Let it be a poorly photoshopped picture. Like this one.
View attachment 648151
And as we can both see in that one, the F-22 carry not just 1 but 2 fuel tanks
Well, experts from two Taiwanese institutes believe that the RCS of the F-22 from the nose, at a frequency of 2 GHz is
12 m2
https://www.researchgate.net/public...sign_Key_Factors_and_Limitation_of_Simulation
I understand that you will now say that they are complete fools, because you will not like this figure. But they did the same as the Chinese specialist
On the other hand, I would say that their simulation certainly better than the vague number from the Ukraine. But unlike you, I look deeper than the surface, I care about the model as well
At first, the number seem weird for a stealth aircraft, 10 dBsm at front aspect is quite high even when consider that the model is a perfect conductor and has no RAM or edge treatment. Then I look at their scattering chart and even the breakdown between vertical and horizontal polarization and I find another strange characteristic. The very strong 12 dBsm scattering lobe is directly at the front with very narrow angle. What type of reflector has that scattering characteristic? A flat plate.

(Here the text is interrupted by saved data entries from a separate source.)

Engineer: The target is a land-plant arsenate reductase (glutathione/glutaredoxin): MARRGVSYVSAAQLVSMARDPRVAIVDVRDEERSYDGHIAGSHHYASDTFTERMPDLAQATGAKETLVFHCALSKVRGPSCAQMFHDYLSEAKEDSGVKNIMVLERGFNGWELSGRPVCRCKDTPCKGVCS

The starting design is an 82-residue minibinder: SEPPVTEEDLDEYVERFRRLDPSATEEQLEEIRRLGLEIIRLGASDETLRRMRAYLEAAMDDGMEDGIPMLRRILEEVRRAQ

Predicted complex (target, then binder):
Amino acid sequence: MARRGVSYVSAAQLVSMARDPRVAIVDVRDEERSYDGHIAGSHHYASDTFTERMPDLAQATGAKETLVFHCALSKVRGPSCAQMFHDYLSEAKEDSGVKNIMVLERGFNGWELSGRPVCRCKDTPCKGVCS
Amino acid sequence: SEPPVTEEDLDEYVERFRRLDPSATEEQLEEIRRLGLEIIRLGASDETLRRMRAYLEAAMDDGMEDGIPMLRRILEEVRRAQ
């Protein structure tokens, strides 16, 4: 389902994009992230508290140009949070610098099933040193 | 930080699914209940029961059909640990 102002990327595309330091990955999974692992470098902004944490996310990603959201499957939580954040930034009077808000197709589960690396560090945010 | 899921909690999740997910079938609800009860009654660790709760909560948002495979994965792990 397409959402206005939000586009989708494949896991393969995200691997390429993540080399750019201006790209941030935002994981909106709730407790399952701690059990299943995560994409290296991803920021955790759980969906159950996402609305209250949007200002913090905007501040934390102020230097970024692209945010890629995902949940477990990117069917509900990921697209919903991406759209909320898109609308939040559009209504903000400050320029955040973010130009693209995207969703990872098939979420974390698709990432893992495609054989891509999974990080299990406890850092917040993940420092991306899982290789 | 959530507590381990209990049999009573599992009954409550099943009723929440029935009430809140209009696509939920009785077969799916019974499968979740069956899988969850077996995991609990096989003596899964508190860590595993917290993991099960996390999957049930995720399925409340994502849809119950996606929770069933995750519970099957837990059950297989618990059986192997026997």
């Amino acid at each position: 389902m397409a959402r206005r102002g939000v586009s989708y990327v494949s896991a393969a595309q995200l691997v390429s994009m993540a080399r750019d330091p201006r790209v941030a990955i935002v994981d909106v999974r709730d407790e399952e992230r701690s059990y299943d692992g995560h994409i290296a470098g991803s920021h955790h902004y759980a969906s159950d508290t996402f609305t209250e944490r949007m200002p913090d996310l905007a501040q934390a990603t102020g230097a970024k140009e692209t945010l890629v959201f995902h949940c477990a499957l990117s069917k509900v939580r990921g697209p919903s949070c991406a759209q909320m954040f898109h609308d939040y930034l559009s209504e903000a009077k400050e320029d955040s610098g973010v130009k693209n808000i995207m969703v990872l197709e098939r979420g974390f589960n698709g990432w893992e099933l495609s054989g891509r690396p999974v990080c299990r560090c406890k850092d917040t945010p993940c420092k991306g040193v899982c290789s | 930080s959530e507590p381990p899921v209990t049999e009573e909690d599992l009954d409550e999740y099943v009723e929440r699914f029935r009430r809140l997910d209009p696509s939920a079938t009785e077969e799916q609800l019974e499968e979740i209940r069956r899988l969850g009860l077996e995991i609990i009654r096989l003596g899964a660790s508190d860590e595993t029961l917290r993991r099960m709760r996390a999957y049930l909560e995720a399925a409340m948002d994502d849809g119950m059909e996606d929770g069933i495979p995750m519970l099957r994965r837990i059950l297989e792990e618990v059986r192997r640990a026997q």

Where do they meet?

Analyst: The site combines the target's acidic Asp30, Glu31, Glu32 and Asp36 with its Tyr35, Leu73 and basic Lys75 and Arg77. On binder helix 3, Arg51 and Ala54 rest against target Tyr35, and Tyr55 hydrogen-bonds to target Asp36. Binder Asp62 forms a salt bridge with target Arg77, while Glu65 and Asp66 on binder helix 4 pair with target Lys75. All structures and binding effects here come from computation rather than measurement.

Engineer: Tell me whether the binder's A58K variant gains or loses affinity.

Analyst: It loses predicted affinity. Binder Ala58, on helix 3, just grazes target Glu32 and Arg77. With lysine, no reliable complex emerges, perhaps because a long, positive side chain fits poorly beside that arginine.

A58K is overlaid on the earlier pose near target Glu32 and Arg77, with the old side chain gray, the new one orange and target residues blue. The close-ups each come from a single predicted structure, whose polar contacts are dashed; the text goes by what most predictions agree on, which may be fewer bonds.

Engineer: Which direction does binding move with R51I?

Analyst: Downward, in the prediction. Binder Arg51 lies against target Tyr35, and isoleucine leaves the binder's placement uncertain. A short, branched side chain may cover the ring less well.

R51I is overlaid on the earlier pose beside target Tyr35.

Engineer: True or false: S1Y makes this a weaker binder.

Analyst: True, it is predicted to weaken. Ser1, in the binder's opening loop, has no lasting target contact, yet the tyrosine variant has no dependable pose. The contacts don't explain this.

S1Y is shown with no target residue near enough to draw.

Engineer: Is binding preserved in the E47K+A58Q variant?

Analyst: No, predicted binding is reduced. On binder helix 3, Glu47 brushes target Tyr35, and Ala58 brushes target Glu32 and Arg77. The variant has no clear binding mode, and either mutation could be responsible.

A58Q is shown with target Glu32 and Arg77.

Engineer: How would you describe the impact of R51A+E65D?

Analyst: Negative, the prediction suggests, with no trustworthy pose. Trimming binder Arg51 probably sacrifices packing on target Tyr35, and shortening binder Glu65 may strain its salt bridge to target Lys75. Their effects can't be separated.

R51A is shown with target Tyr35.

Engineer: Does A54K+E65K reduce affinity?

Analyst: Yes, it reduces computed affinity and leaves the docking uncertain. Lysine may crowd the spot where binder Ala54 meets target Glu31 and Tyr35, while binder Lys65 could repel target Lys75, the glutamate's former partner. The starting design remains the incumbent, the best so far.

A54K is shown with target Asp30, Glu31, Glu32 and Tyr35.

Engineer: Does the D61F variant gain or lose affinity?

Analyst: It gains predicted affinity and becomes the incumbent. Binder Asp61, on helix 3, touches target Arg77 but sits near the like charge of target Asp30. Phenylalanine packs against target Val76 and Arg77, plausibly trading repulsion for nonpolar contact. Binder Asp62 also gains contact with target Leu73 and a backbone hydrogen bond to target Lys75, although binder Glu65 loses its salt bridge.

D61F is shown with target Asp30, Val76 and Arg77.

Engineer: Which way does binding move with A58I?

Then I look at their model and it all clicked
instead of modelling an S shaped inlet duct, they literally covered it with a flat metal plate. That is why they have such a strong reflection lobes directly in front of the aircraft an in such a narrow angle.

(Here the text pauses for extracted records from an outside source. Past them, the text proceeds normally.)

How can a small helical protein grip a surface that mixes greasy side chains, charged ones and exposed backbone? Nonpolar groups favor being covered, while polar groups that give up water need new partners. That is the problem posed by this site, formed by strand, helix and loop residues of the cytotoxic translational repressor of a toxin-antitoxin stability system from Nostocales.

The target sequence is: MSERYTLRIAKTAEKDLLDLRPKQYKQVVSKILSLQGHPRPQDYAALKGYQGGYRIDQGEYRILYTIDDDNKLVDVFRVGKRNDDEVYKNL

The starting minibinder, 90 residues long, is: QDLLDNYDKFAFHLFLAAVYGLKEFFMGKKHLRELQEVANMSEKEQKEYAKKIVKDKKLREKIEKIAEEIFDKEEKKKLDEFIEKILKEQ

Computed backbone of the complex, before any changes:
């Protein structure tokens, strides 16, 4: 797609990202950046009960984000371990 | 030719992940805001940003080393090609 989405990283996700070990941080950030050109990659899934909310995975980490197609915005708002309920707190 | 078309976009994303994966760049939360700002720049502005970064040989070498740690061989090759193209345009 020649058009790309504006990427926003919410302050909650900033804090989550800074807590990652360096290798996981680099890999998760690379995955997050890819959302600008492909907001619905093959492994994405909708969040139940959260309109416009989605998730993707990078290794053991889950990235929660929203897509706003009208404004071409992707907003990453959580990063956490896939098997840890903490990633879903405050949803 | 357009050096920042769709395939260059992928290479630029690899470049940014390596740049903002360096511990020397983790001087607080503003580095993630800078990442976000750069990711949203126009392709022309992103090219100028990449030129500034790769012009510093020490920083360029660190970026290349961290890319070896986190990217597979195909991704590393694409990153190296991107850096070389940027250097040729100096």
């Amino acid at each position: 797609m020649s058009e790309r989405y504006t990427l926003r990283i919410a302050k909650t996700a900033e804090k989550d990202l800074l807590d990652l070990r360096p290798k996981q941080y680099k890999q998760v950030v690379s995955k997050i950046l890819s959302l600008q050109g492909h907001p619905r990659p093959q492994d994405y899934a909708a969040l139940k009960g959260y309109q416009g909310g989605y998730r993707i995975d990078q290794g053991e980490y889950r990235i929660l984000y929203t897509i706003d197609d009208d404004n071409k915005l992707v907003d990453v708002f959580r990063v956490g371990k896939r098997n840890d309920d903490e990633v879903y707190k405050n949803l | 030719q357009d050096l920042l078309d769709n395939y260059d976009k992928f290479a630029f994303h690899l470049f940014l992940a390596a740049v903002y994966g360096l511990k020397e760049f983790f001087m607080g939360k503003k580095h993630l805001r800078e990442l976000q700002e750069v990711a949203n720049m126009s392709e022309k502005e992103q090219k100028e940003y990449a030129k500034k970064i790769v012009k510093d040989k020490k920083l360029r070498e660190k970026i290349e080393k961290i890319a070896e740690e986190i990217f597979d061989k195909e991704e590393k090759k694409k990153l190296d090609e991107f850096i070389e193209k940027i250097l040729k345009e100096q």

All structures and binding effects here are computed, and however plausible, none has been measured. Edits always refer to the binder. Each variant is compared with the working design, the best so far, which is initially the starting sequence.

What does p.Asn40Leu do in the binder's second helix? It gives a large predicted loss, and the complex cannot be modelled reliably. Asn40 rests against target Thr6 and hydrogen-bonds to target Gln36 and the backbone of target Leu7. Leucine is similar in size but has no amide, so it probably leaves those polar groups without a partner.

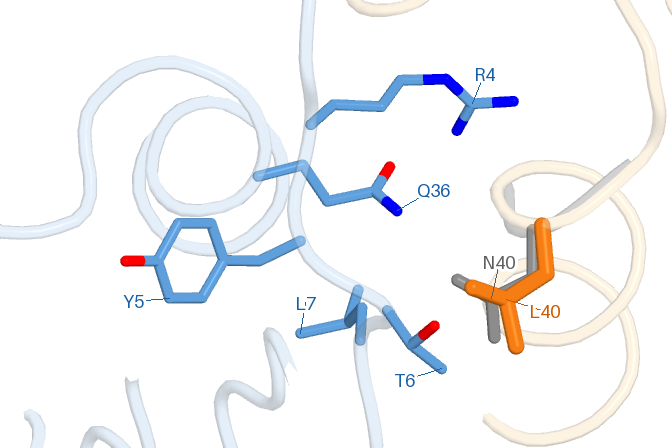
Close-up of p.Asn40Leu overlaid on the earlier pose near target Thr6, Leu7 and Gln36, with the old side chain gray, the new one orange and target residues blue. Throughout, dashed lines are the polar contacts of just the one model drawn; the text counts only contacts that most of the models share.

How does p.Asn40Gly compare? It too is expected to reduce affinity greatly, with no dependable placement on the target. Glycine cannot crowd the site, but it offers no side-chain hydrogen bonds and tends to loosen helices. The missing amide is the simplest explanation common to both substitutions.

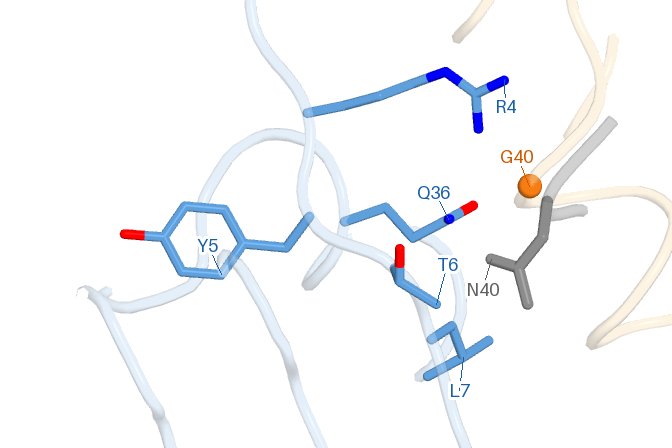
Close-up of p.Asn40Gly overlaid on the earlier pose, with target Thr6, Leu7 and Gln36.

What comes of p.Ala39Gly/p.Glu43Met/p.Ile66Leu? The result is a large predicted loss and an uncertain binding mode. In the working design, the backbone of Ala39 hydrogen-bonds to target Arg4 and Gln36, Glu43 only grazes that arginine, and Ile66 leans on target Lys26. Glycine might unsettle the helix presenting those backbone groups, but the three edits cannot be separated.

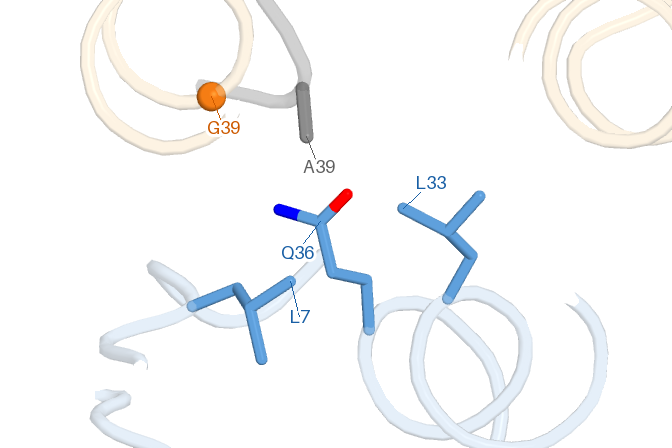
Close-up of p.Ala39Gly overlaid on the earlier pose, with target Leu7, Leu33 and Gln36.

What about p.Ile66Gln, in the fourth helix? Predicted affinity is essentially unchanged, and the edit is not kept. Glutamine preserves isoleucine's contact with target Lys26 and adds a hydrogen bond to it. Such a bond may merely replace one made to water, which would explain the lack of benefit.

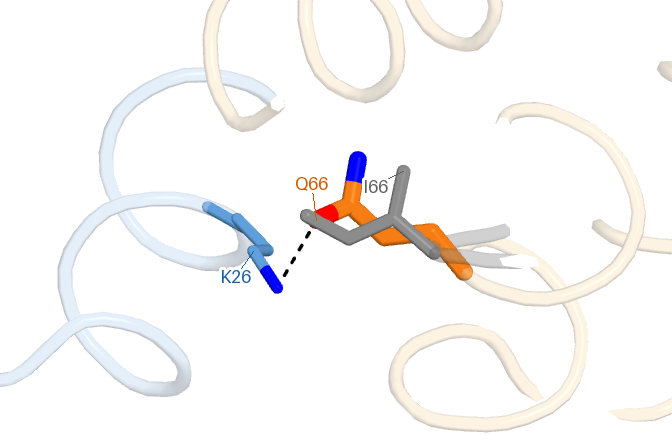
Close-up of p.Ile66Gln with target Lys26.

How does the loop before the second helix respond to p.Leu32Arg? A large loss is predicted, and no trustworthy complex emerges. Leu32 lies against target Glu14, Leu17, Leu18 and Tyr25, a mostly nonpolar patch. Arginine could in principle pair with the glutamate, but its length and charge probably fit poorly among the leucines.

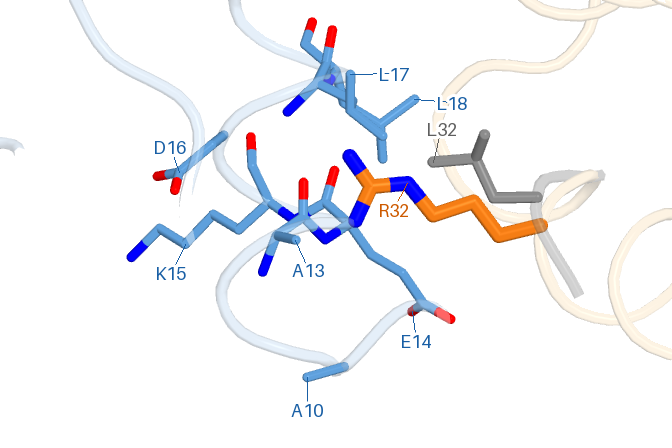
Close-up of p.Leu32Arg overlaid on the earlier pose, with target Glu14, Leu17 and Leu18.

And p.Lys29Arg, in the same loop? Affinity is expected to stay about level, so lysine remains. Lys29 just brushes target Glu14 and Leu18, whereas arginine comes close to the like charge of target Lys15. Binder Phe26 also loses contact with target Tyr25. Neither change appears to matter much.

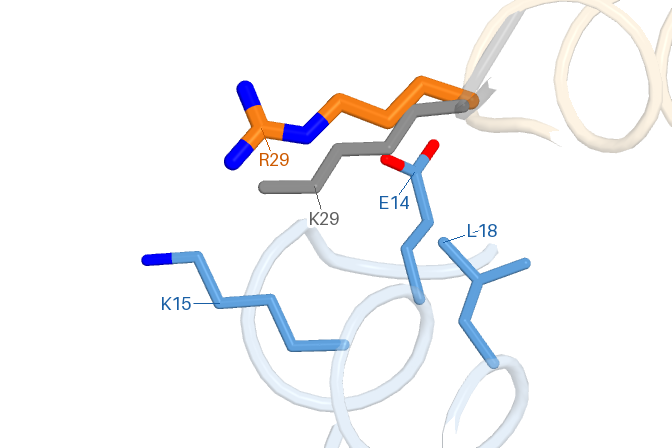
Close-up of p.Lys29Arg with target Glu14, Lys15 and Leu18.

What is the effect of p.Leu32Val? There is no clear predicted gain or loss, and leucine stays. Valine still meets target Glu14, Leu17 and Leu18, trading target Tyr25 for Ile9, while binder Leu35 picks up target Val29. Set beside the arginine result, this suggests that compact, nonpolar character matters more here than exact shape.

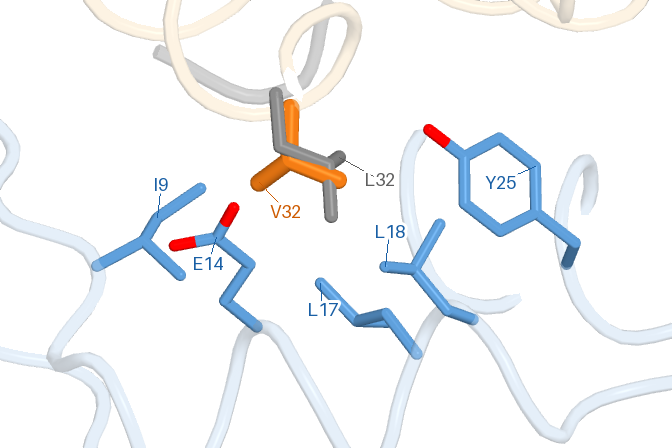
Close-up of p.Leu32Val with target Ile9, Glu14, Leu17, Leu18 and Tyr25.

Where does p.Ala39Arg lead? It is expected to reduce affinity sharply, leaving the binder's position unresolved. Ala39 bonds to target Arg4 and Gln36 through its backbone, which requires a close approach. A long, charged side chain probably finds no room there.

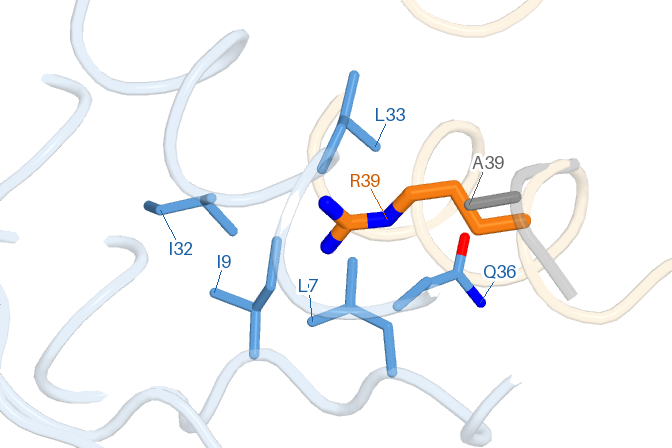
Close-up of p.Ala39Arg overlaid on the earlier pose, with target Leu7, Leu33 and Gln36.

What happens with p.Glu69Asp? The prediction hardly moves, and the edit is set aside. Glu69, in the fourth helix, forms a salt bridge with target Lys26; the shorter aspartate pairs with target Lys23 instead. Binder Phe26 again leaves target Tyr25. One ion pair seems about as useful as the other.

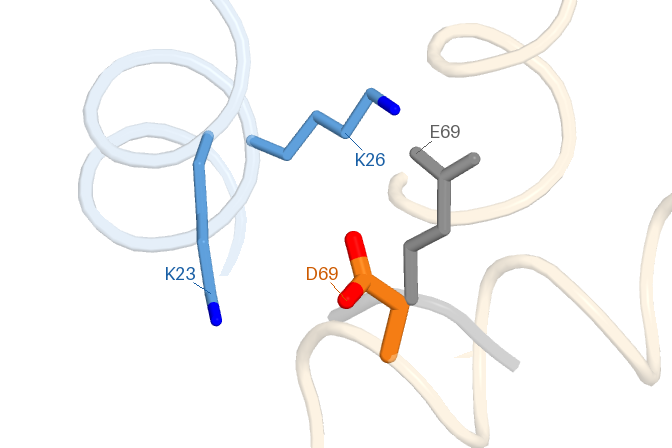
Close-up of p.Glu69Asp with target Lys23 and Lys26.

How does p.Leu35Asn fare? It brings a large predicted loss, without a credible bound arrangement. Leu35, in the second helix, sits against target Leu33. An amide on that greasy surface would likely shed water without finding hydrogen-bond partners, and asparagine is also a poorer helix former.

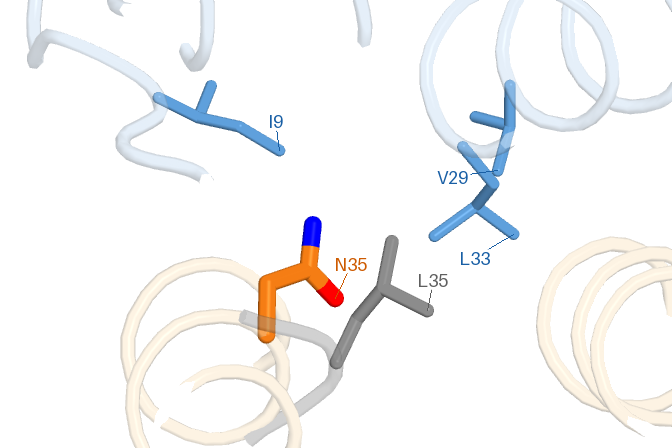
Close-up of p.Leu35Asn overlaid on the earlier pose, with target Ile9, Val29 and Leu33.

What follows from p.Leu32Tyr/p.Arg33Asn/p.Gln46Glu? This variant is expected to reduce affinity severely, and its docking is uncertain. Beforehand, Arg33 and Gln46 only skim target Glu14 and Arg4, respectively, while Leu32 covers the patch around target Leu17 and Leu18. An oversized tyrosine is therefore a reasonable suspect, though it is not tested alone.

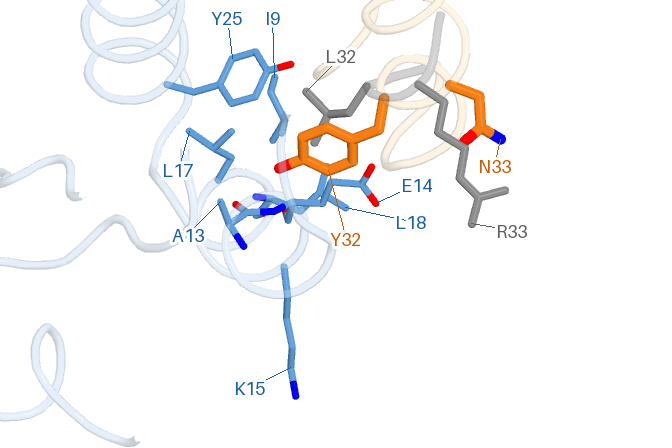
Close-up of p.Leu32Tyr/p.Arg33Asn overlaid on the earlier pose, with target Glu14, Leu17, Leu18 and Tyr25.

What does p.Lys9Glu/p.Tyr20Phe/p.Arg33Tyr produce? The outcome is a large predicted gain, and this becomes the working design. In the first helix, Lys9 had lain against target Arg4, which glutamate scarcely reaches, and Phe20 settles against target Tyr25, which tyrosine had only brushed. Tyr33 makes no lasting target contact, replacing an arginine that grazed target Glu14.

Isn't it strange that they spend such a long time to do such a detail simulation but overlook such obvious detail? Then I read their study and realize that they mentioned that as the primary reason for the high RCS. If you read their study, then you should know the reason for the high RCS value as well.
The S-duct is very important in RCS simulation because not only that it is a strong source of reflection, it is probably the only place on the stealth aircraft where the RAM absorption rating get accumulated to extremely high value of 50-60 dB due to multiple bounce of the signal. I don't blame them though, most simulation doesn't do the inlet correctly or just out right ignore it
We have already found out that we do not know which radars he is comparing on his diagram. And to estimate the RCS from this picture is like looking for numbers in the LM presentation by the percentage of losses from air defense. There is nothing that one could catch on to get at least some numbers. There are not even indirect signs by which something could be determined
There detection range show as km in the photo so you can't say there is no number. The VHF is JY-27, and while there is no mentioned of the exact type of the cm band radar, it is quite safe to conclude that it is something that does similar task to JY-27 and not some crazy comparison like a VHF air defense radar and a missile seeker.